The Street Guide Cape Town (18th Edition)


Review: Brian Joss

001-book-reviewsEven with Google Maps and Garmin it’s useful to have a street guide that you can hold in your hands. You can ruffle the pages and mark the spot with an x, and when you note unusual street names wonder who named them or who they were named for.

This updated street guide covers Cape Town; the West Coast; Winelands; the Overberg and the Cape Peninsula. Towns include Atlantis; Bredasdorp; Caledon; Ceres; Darling; Franschhoek; Grabouw; Hermanus; Gordon’s Bay; Kleinmond; Langebaan; Malmesbury; Montagu; Paarl; Rovbertson; Saldanha; Somerset West; Stellenbosch; Strand; Swellendam; Tulbagh; Villiersdorp; Wellington and Worcester. The old 13th edition which I have is titled Cape Town & Peninsula, covers the same towns from Atlantis to Worcester and runs to 266 pages.

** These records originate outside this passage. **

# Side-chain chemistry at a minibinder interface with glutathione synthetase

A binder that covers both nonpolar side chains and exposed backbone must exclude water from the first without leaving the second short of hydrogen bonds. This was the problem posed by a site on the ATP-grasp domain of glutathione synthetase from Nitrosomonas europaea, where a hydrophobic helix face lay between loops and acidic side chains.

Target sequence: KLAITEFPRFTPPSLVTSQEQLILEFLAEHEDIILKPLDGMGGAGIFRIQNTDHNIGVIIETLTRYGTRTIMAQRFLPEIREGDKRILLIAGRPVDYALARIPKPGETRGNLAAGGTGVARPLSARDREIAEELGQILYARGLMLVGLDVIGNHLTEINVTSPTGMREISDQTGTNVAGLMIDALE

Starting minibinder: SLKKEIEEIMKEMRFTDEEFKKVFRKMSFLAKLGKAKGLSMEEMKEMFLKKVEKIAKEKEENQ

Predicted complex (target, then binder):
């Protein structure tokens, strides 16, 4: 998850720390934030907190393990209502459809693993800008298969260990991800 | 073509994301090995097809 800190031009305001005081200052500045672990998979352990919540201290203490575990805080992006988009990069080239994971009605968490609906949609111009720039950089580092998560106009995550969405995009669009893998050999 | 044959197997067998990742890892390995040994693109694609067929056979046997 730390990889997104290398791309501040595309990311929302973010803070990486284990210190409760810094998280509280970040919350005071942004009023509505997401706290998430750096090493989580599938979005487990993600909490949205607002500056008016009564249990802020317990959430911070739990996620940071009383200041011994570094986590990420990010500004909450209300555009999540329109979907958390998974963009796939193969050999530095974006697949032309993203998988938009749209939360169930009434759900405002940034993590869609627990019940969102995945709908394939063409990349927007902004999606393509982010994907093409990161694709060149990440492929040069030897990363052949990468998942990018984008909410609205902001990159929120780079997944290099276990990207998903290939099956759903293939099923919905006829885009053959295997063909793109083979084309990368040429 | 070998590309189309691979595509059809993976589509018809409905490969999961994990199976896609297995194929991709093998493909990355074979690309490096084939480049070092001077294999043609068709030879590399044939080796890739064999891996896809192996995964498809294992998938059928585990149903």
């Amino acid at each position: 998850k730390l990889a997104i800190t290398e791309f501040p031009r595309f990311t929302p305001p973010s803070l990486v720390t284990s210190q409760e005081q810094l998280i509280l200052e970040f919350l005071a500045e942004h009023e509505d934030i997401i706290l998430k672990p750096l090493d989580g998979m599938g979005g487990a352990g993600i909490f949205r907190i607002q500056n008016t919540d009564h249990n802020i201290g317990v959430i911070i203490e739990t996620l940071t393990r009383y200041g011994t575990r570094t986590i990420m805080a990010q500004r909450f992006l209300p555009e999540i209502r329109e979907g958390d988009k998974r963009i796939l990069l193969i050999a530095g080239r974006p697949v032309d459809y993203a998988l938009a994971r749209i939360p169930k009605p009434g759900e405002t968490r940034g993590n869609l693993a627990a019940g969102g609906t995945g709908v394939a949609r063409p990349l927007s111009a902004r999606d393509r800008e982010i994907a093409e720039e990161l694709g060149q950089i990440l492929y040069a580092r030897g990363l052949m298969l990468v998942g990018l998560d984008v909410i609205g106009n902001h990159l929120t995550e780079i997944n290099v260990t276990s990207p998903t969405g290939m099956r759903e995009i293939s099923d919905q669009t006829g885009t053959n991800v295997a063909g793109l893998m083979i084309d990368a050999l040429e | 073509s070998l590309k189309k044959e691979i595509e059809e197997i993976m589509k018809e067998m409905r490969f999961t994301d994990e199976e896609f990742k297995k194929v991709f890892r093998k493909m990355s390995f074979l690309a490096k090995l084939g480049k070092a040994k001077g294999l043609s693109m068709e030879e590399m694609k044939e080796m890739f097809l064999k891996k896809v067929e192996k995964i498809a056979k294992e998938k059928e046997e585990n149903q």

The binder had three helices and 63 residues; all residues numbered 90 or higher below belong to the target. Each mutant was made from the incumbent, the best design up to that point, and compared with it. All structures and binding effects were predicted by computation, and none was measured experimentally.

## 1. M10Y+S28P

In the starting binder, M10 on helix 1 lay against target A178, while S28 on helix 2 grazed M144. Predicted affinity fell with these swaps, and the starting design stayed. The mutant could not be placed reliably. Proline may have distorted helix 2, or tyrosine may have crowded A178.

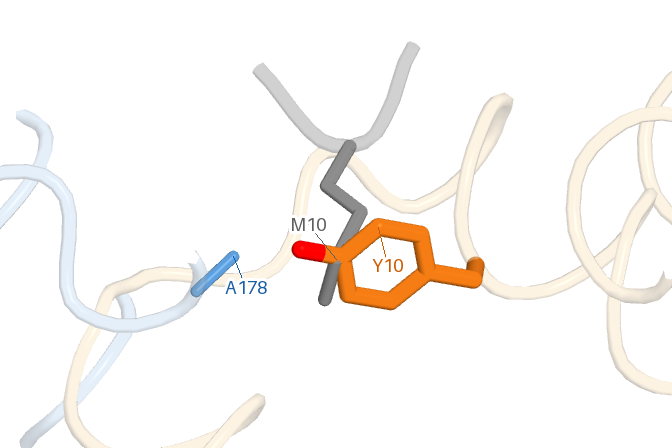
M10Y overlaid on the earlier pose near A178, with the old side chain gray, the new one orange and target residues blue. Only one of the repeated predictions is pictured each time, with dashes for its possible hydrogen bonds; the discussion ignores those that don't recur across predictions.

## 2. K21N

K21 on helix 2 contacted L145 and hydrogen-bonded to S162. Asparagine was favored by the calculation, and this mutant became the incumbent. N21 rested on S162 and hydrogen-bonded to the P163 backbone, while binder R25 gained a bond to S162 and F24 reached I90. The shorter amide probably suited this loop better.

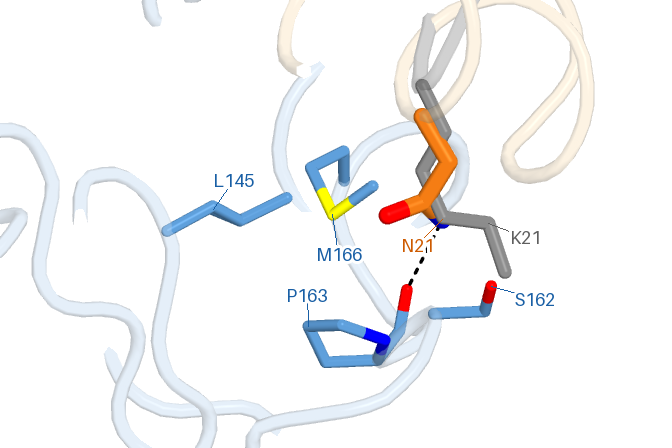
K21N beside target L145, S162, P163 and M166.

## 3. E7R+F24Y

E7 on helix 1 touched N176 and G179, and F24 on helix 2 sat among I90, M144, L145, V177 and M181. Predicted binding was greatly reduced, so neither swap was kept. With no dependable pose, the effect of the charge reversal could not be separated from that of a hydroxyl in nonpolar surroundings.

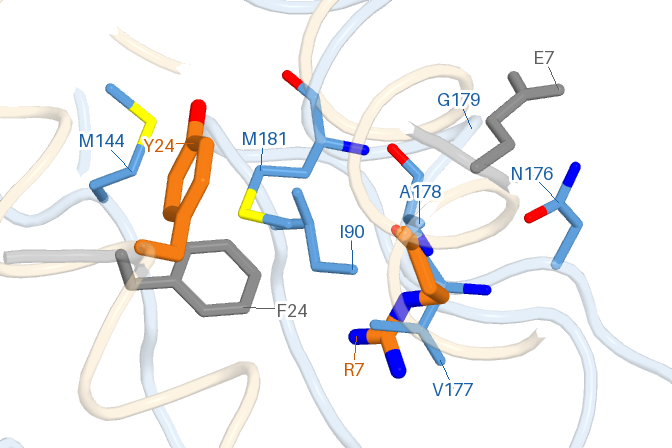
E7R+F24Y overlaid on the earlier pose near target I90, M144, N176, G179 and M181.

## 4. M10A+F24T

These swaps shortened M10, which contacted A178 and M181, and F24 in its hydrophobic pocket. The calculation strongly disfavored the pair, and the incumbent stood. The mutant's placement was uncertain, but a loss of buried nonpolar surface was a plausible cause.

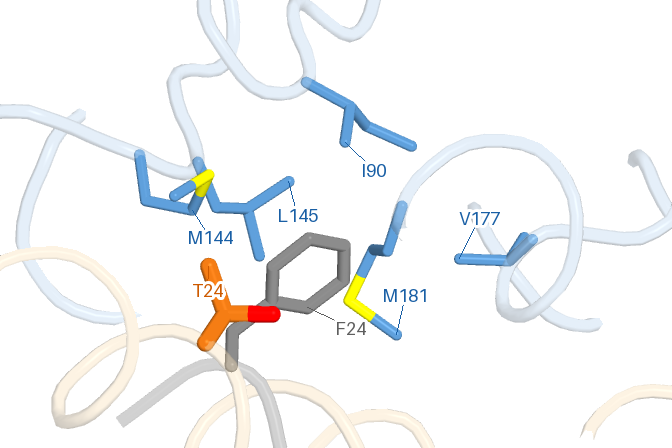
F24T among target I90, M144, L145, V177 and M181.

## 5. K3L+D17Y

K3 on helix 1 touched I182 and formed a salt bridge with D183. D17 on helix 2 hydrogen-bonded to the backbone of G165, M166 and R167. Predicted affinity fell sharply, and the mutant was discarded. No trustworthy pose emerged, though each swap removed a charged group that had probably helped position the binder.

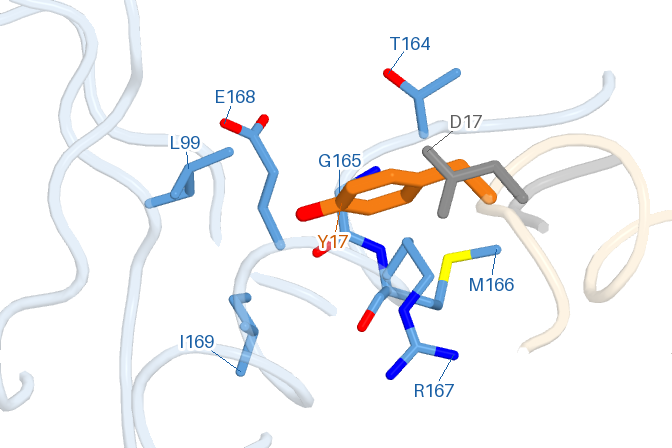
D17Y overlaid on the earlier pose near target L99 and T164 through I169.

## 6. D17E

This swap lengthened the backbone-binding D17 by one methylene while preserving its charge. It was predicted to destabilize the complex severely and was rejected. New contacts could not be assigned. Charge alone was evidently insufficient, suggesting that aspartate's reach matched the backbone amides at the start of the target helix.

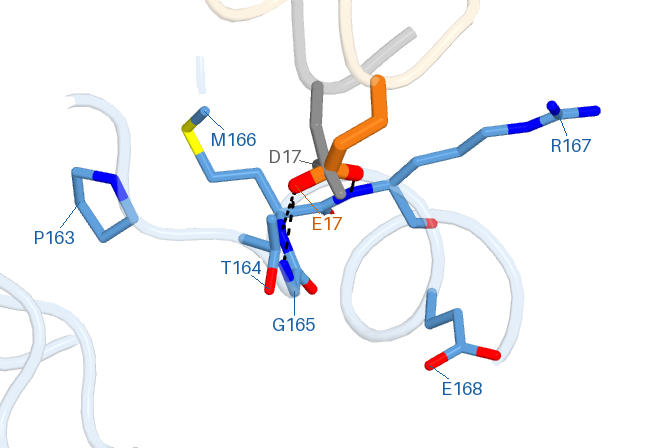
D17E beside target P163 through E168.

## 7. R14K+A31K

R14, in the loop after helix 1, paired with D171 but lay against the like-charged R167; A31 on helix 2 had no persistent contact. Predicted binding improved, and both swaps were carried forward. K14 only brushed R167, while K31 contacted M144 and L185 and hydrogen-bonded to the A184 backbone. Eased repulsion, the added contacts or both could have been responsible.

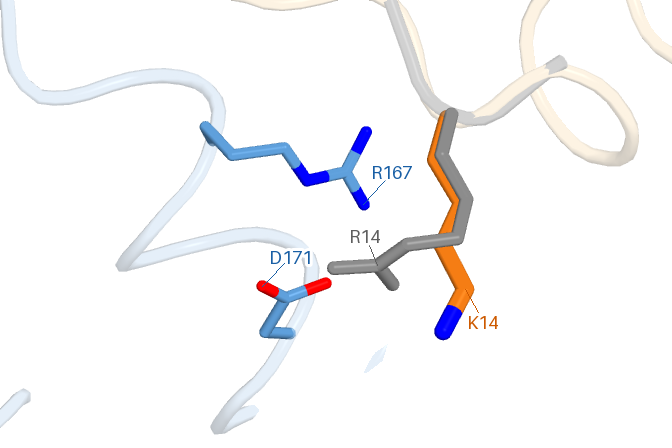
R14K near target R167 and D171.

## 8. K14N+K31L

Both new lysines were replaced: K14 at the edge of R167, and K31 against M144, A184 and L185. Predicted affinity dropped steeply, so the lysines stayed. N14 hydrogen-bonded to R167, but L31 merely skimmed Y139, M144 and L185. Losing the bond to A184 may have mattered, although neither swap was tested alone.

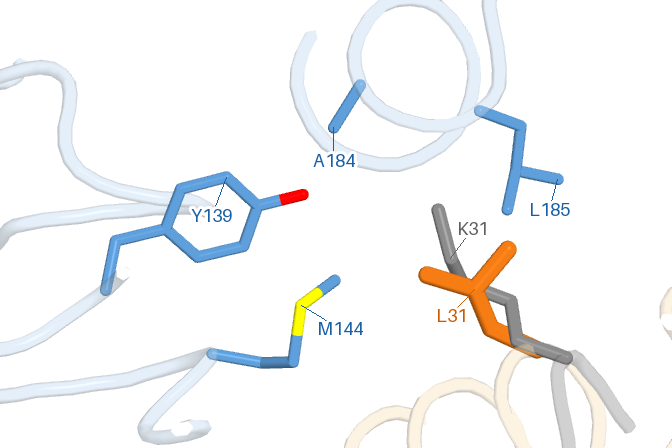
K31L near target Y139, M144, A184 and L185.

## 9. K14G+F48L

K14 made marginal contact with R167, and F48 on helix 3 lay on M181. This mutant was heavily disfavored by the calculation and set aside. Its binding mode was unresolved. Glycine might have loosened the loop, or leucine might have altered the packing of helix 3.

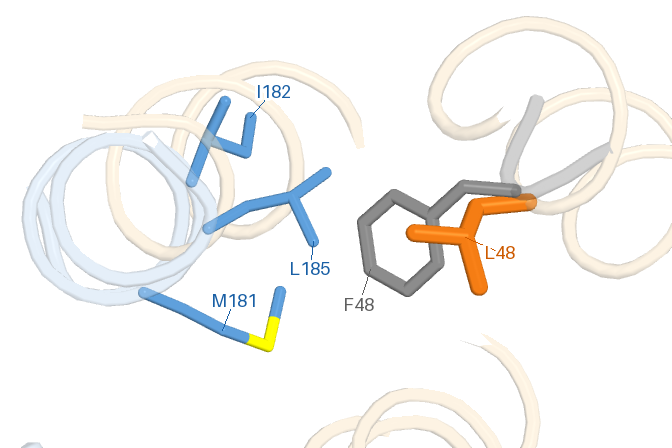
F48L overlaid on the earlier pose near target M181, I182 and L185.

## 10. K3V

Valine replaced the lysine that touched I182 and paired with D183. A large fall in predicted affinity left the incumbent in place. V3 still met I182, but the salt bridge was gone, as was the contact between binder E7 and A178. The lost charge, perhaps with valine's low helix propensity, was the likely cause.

The 18th edition has 316 pages, with none for notes, which shows just how much the area has grown in five years. Names of streets and highways have also changed. Five years ago there were no Nelson Mandela Boulevard; Helen Suzman Boulevard or Jakes Gerwel Drive. Other struggle heroes who have streets named after them include Steve Biko and Raymond Mhlaba. Names that crop up regularly in different towns are Klipspringer; Pitt; Pendoring; Petunia; Pearl and Park, to name some. Pioneer is another popular name as are Plein and Buitenkant. There’s just one Rabbi Mervish Avenue and that’s in Vredehoek. There’s also just one Evita Bezuidenhout Boulevard and as expected it is in Darling where her alter-ego, satirist and playwright, Pieter Dirk-Uys lives. The street guide has a comprehensive index: a list of wine estates, hospitals, schools, suburbs and residential complexes. It’s worth keeping in the car, in case Google Maps or Garmin fail you.